High Court blocks bid to add Germany to genocide challenge

Justicia Shipena 

The High Court ruled on Tuesday that Germany will not be joined as a respondent in the case challenging the 2021 joint declaration between Namibia and Germany on the 1904 to 1908 Ovaherero and Nama genocide. 

The court also rejected a request to serve Namibian court documents on Germany in Germany, saying it has no jurisdiction to do so.

The Landless People’s Movement (LPM) leader Bernadus Swartbooi, the Ovaherero Traditional Authority, ten Nama traditional authorities, and the LPM are challenging the case. 

They argue that the declaration violates the rights of genocide descendants and ignores a 2006 parliamentary resolution on reparations. They want the declaration declared unlawful and set aside.

On Tuesday, the court also ordered the addition of 24 Namibian traditional authorities not listed as applicants to the case. 

The 2021 joint declaration states that Germany acknowledges the 1904–1908 killings as genocide from a current historical perspective. In the agreement, Germany commits to providing €1.1 billion (about N$21.9 billion) over 30 years for development and reconstruction projects, but it does not include direct reparations or admit legal liability.

Last month, the LPM accused the government of siding with Germany at the expense of justice for genocide descendants. It said the state was enabling “neocolonial domination” by accepting development projects in place of reparations. 

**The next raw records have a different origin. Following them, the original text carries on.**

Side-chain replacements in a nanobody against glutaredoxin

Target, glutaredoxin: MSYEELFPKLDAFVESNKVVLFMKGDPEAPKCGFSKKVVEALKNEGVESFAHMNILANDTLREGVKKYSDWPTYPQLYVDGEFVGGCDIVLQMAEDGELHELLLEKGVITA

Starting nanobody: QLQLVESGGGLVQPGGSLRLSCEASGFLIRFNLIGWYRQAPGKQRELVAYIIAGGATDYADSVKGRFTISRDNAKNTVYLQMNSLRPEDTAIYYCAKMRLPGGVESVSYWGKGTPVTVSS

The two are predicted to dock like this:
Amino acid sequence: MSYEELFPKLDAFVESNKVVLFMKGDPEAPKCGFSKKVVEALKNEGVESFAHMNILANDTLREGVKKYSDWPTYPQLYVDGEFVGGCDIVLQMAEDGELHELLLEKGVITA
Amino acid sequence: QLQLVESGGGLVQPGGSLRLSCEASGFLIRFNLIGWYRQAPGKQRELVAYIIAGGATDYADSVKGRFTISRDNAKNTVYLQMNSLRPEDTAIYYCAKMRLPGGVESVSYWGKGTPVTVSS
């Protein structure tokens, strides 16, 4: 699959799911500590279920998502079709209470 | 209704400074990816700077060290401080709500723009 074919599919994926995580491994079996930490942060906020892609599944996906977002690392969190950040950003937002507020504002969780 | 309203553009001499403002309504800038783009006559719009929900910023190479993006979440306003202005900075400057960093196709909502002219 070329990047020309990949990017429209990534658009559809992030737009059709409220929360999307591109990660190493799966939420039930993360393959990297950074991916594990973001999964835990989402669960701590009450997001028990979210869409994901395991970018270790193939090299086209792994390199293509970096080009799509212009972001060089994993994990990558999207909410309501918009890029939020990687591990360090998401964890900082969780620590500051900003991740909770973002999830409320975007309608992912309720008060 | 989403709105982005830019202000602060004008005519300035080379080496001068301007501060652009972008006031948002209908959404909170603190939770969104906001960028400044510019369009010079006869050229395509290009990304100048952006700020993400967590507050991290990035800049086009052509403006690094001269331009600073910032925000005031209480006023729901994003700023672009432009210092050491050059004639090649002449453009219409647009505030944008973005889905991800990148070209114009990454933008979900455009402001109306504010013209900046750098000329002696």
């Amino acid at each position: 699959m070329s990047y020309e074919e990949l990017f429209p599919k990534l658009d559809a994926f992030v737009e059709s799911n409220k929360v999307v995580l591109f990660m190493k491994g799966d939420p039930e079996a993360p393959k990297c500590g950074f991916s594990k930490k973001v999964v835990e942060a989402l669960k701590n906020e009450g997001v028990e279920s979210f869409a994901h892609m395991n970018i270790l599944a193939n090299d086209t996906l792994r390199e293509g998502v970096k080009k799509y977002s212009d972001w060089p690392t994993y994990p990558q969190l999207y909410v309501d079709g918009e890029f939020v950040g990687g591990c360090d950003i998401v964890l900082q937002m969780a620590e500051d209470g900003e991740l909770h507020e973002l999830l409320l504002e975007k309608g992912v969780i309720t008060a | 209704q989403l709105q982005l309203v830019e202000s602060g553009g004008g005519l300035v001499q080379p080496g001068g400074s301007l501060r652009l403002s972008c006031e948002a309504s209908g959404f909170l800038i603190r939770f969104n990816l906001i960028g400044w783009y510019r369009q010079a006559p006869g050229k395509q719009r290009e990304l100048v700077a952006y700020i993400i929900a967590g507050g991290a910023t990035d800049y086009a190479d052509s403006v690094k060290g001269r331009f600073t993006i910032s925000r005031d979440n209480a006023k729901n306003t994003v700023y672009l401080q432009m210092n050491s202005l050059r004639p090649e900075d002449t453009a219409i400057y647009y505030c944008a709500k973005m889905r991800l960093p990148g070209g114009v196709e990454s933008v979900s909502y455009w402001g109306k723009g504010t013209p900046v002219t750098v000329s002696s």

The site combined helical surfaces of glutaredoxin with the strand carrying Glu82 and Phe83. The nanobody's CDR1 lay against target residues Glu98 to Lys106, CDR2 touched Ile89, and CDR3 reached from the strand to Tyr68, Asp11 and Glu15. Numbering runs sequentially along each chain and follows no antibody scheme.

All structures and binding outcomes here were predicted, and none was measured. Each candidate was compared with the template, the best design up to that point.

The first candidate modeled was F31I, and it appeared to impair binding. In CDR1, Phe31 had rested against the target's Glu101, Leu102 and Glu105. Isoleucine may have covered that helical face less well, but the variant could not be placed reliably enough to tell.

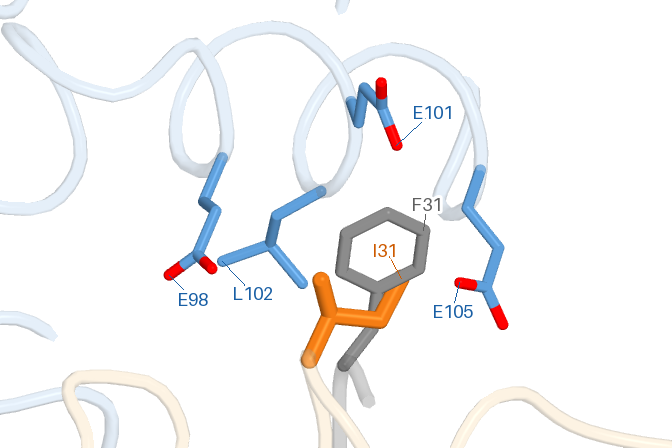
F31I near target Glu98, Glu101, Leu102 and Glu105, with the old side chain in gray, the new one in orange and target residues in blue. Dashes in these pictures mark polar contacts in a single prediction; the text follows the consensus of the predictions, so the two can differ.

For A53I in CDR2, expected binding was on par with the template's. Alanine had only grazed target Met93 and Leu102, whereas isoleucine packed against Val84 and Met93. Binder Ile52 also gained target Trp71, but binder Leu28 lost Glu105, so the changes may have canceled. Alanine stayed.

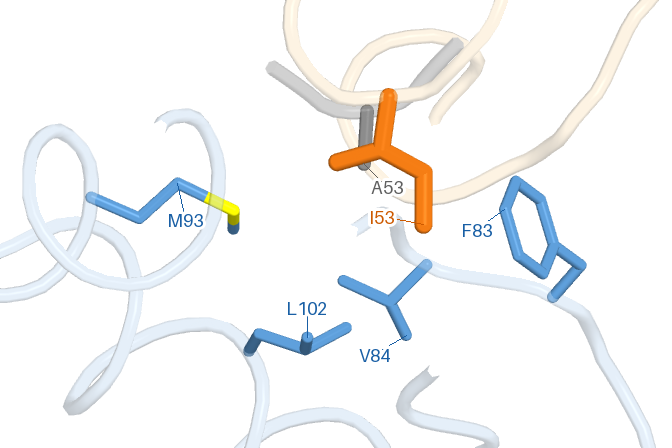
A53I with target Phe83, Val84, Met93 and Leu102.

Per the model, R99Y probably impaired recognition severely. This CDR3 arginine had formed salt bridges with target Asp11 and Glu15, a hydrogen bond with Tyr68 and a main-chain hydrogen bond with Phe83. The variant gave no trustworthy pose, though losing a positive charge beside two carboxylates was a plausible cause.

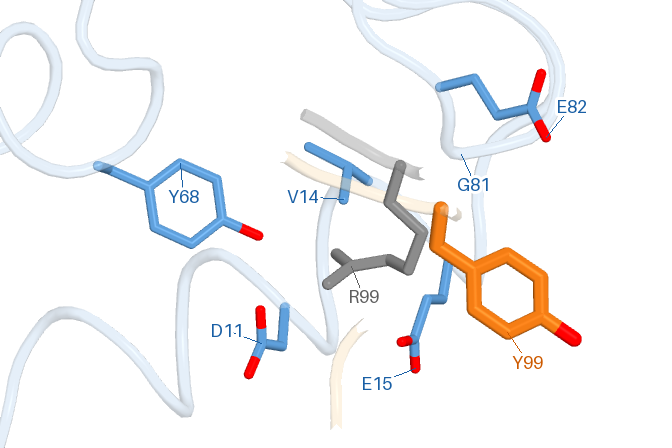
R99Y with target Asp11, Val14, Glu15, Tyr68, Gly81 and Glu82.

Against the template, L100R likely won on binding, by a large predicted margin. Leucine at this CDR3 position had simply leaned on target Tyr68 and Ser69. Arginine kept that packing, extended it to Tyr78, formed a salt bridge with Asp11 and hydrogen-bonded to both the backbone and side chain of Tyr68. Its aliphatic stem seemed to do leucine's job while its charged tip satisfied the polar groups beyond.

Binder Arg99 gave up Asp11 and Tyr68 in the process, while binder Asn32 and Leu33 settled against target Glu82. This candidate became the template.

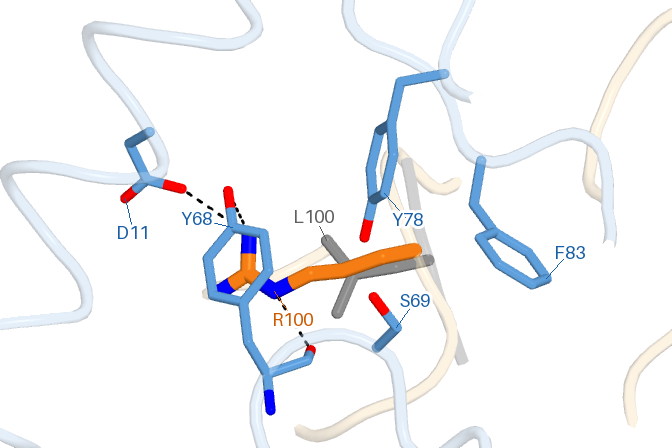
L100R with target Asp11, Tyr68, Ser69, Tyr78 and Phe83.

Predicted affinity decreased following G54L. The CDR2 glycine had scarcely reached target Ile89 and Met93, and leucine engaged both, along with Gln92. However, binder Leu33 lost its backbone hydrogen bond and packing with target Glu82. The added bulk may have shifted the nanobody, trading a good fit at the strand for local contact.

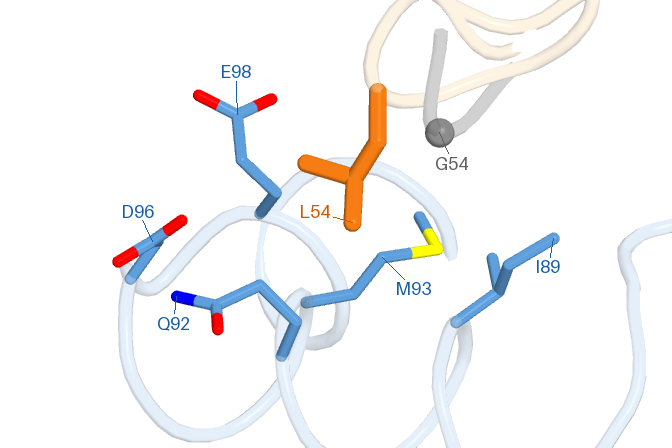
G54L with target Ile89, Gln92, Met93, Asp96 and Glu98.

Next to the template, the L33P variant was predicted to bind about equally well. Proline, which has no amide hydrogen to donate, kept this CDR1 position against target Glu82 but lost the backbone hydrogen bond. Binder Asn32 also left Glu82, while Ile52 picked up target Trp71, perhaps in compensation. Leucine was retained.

However, the government has rejected this position. During the hearing, state lawyers said Germany can only be sued in its own courts and that Namibia’s High Court has no jurisdiction over a foreign state. 

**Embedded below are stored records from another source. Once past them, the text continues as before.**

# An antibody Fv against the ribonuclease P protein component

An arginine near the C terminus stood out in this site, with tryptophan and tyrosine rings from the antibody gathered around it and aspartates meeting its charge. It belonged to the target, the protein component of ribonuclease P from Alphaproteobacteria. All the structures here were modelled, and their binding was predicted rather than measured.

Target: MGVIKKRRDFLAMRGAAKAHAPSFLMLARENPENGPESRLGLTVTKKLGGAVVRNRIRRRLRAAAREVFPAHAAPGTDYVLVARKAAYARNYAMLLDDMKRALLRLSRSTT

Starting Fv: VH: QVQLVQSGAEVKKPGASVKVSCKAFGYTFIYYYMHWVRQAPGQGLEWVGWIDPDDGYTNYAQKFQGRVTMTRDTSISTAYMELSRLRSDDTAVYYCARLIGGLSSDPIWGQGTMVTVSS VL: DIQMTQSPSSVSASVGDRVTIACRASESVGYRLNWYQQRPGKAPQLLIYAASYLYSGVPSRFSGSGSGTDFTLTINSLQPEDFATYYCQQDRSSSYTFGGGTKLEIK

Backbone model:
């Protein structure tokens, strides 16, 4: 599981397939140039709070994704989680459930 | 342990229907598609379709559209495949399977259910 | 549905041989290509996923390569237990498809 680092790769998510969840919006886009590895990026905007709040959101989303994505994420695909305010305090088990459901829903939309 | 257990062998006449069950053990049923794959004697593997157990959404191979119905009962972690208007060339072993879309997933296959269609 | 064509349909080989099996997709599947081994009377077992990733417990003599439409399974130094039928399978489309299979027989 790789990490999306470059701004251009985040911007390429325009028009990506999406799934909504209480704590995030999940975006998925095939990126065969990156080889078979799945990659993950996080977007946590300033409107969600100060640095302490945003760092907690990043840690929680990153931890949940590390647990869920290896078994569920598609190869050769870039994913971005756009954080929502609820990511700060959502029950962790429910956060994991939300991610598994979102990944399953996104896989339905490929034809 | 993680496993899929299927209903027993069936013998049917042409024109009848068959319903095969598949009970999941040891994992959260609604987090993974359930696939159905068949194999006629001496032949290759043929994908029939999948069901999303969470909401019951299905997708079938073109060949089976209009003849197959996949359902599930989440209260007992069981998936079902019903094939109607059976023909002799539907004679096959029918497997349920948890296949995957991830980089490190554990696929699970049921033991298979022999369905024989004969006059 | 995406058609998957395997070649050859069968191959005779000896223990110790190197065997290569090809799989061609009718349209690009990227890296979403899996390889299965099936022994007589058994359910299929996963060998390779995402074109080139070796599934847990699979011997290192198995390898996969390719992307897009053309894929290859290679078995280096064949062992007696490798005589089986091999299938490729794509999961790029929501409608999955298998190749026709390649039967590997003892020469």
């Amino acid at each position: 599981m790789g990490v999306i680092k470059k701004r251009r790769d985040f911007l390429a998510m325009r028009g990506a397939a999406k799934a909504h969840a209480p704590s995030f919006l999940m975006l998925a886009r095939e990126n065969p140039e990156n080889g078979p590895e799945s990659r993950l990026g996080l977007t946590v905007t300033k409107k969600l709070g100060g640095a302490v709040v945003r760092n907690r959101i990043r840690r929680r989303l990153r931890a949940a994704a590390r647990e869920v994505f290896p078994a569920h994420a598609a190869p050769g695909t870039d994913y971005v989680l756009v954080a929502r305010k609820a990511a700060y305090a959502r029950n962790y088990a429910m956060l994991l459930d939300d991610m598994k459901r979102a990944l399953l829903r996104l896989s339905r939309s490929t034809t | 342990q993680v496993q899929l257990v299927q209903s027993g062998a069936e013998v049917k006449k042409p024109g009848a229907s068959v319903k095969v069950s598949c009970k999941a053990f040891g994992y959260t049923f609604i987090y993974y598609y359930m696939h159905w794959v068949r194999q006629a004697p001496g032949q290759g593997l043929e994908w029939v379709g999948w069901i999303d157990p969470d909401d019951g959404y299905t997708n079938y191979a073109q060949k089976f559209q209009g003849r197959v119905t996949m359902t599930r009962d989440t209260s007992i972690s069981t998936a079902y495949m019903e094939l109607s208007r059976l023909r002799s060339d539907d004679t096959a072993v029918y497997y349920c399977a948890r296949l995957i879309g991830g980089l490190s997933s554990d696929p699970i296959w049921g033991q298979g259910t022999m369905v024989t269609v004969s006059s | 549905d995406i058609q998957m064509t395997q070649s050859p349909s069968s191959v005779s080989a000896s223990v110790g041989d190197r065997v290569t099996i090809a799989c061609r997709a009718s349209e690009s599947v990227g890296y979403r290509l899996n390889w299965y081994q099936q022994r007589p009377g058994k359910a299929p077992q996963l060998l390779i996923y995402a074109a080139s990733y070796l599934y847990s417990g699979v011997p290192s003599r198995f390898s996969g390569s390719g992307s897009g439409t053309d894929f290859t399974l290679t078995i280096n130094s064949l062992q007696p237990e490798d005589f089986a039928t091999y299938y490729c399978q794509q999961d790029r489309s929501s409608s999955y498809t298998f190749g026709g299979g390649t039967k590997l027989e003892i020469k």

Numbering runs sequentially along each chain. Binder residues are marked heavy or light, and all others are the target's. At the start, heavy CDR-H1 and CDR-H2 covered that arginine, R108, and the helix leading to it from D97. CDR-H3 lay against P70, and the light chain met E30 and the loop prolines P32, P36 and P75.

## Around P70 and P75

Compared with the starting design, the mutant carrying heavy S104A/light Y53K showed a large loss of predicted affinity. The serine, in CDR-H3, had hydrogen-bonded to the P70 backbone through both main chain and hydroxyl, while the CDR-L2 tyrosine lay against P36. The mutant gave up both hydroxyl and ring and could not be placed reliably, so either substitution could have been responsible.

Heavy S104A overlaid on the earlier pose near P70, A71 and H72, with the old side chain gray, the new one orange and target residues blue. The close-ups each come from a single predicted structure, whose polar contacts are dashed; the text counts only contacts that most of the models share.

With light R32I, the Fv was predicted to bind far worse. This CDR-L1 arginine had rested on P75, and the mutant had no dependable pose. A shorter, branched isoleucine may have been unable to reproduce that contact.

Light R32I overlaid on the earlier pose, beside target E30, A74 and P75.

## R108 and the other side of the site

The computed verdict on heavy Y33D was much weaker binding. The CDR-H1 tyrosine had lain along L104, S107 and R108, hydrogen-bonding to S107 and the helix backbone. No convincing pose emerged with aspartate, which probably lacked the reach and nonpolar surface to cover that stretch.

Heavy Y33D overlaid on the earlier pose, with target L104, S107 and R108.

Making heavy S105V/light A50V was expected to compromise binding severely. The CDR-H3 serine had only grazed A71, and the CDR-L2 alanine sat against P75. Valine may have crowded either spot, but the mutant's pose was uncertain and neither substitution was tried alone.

In their heads of argument, lawyers representing the speaker of the National Assembly, the National Assembly, the President, the cabinet and the attorney general said Germany enjoys sovereign immunity under international law. They said the Diplomatic Privileges Act of 1951 and accepted legal principles prevent Namibian courts from calling a foreign government to answer a case.

The state’s legal team, which includes Raymond Heathcote, Sakeus Akweenda, Sisa Namandje and Eliaser Nekwaya, told the court that states cannot be sued in foreign courts for acts committed during armed conflict, even when those acts amount to serious breaches of international law. 

They said the international prohibition of genocide does not override a state’s procedural immunity before foreign courts. The government argued that Namibian courts “may not exercise adjudicative jurisdiction in matters in which a foreign state is a party.”

Between 1904 and 1908, more than 75 000 Ovaherero and Nama people, along with thousands of other Indigenous groups, including San and Damara communities, were killed after German colonial forces launched violent campaigns across the territory.